Ho letto che questo album è stato registrato tra Milano e la Giamaica, per un progetto che ha definito ‘urbano/tropicale’. Ce ne può parlare?

«Sì ‘Modern Art’ è proprio così un album urbano e tropicale allo stesso tempo, ricco di colori perchè lo sapete, per me ogni nota ha una tonalità diversa. L’amore per la Giamaica è nato quasi di pari passo con l’ascolto della musica di Bob Marley: quando lo ascolti da ragazzina lo apprezzi senza pensare alle parole, poi cresci e capisci anche i testi e ti rendi conto della magia che c’è nel suonare al contrario, ossia in levare. Quello mi è rimasto dentro e in Giamaica trovo la pace e l’ispirazione per creare nuove canzoni, per questo sono andata lì a scrivere accompagnata dal mio ukulele che è sempre con me...».

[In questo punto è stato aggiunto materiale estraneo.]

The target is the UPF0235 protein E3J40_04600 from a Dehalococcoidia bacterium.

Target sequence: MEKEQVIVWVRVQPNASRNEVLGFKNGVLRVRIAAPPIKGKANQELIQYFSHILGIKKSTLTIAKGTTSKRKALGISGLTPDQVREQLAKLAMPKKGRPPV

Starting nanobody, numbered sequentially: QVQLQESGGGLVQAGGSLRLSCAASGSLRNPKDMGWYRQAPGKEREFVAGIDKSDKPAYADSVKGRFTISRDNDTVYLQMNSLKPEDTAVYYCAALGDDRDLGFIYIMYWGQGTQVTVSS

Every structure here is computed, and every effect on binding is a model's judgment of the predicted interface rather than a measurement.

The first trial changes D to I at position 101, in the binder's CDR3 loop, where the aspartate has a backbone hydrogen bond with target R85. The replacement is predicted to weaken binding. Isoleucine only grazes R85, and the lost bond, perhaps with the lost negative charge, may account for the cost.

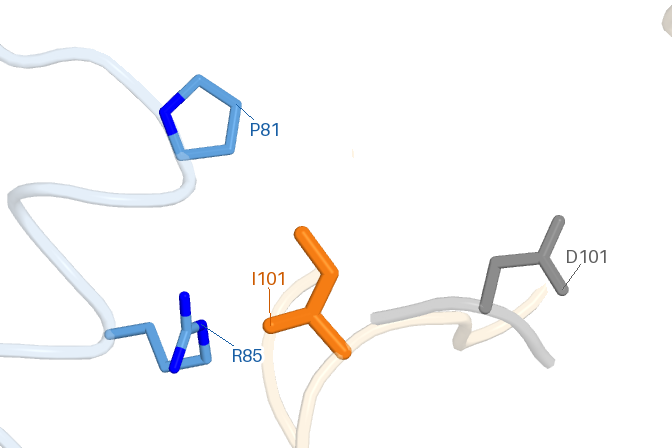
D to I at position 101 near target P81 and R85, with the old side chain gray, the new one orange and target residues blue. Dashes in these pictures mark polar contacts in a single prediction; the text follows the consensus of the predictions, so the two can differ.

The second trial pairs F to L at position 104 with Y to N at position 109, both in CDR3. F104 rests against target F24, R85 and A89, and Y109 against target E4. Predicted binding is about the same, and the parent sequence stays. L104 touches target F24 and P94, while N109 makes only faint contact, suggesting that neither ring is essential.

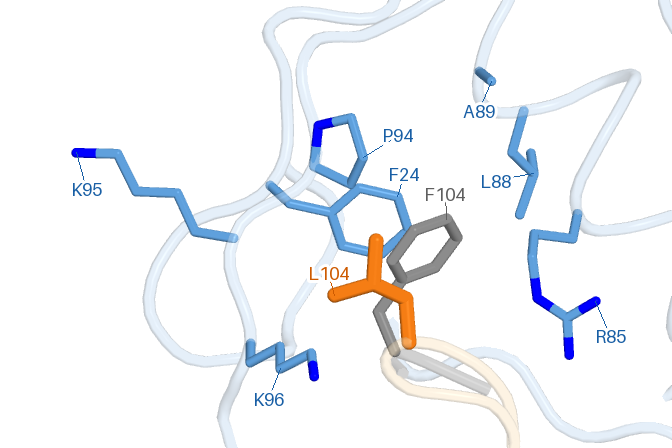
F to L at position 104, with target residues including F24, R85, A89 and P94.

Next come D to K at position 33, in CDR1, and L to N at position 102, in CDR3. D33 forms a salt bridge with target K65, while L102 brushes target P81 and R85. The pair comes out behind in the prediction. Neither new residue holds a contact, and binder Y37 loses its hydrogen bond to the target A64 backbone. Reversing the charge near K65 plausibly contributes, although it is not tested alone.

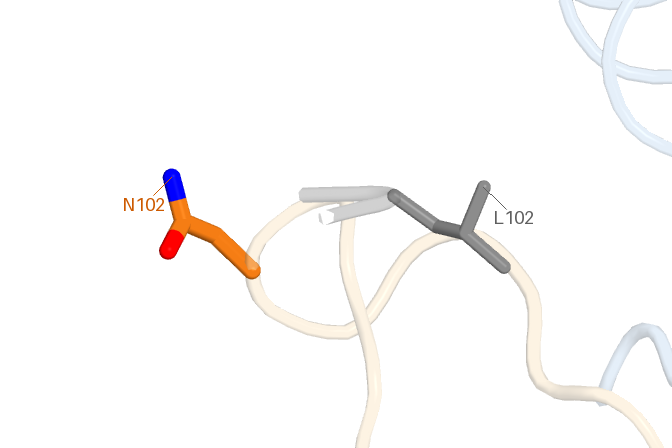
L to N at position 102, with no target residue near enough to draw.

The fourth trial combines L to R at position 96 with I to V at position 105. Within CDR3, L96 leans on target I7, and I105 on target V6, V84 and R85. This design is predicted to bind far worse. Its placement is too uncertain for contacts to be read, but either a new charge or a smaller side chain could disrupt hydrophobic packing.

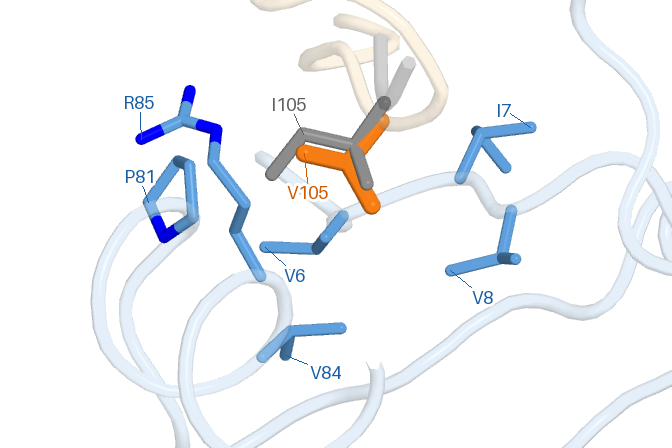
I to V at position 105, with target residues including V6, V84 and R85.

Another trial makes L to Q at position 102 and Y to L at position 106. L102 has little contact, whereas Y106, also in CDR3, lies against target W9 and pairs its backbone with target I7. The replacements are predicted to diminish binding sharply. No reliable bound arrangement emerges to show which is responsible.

Notte Rosa, tutto il programma

È da poco uscito il suo nuovo singolo ‘Ti amo mi uccidi’ che dà il nome al tour estivo. Ci sono appuntamenti anche all’estero?

«Ho iniziato il tour da Istambul e avrò altre date in Europa, la dimensione live è importantissima per me, il disco una volta uscito deve essere condiviso con le persone. Ho con me sul palco dei musicisti bravissimi e credo che con questo tour riesco a unire molto bene ‘Modern Art’ con i miei lavori passati».

C’è un artista con cui le piacerebbe duettare?

«Da Tiziano Ferro a Stevie Wonder la lista è lunghissima!».

Qual è il suo rapporto con i fans? E con i social network?

«Con i fans ottimo, se posso fare questo lavoro lo devo anche a loro, vivere di musica, di concerti, a tutte le persone che da anni mi seguono. Con i social sono più attenta, li uso per lavoro, ma tutta questa valanga di opinioni spesso non ci fa accorgere e riflettere su quello che accade veramente nel mondo...».

È mai stata a Comacchio? Che cosa dovremo aspettarci da questo concerto?

Certo e non vedo l’ora di tornarci, perché sicuramente lì la Notte Rosa sarà ancora piu rosa! Aspettatevi un gran concerto con tanta bella musica, le mie canzoni… su non voglio svelare troppo venite e vedrete...».